>>>>>

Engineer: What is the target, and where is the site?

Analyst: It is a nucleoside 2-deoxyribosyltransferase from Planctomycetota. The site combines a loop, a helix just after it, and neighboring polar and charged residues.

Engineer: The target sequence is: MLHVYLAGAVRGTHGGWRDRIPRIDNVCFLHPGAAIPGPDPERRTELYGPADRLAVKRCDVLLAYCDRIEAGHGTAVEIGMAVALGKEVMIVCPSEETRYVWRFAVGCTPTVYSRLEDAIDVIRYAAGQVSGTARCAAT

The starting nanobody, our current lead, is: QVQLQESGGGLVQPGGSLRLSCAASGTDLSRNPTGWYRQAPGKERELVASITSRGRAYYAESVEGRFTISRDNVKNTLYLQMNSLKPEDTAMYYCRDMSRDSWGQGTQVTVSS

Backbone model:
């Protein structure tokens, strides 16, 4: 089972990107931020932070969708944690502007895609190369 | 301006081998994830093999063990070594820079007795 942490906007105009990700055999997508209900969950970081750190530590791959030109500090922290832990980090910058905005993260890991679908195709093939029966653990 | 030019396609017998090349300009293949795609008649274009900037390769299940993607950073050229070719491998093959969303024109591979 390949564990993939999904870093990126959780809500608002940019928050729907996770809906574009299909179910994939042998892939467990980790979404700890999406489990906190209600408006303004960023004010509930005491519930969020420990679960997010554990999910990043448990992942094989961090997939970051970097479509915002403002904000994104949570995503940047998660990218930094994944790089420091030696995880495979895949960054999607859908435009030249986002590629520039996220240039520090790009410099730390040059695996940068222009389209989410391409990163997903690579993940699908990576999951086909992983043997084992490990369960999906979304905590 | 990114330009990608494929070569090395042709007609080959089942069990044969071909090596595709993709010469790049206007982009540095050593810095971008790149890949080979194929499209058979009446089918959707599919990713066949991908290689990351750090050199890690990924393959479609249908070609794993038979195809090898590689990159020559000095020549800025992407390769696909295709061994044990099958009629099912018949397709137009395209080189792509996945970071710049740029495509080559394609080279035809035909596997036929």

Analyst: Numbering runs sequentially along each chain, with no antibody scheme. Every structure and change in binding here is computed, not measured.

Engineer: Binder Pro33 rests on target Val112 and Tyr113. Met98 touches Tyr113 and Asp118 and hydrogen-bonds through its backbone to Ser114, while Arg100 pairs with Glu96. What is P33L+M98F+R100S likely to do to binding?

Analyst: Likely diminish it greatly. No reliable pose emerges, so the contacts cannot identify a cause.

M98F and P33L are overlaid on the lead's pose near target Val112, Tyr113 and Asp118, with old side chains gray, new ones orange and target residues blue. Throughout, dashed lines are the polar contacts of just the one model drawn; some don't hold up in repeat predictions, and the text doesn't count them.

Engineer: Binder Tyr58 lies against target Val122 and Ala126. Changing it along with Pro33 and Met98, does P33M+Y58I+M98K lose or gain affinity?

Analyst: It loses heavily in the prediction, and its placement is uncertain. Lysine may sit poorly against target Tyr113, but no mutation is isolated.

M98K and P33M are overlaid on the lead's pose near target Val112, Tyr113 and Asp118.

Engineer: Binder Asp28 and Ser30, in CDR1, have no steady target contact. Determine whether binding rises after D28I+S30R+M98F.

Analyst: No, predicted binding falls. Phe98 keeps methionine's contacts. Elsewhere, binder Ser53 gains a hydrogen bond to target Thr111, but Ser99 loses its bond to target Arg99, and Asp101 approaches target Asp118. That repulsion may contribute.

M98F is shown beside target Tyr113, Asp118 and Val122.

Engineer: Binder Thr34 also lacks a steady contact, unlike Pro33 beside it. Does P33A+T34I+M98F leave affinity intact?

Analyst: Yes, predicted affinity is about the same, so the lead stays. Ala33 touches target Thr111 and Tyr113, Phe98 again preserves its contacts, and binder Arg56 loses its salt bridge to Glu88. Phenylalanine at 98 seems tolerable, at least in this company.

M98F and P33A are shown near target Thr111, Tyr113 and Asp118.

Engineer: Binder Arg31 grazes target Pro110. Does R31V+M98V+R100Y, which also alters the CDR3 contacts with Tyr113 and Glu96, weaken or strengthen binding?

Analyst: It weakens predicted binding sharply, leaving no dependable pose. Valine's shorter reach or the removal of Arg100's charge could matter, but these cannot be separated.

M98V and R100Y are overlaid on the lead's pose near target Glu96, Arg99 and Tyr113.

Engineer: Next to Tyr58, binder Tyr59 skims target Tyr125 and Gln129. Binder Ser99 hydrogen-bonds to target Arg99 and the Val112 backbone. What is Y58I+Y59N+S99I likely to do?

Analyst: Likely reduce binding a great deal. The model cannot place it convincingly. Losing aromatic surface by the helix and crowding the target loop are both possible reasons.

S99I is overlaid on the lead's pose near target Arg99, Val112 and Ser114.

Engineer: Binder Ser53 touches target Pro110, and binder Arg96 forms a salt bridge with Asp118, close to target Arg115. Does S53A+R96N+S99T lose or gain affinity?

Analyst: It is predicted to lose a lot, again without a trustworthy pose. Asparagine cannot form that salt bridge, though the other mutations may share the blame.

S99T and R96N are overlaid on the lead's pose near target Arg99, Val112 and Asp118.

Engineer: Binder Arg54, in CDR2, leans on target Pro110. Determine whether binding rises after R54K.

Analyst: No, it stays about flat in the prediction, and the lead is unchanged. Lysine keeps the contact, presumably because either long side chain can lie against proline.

<<<<<

◆ **BRIEF**
Where does "Determine" appear in the listing? Show every line that has it.

◆ **RESPONSE**
Engineer: Binder Asp28 and Ser30, in CDR1, have no steady target contact. Determine whether binding rises after D28I+S30R+M98F.
Engineer: Binder Arg54, in CDR2, leans on target Pro110. Determine whether binding rises after R54K.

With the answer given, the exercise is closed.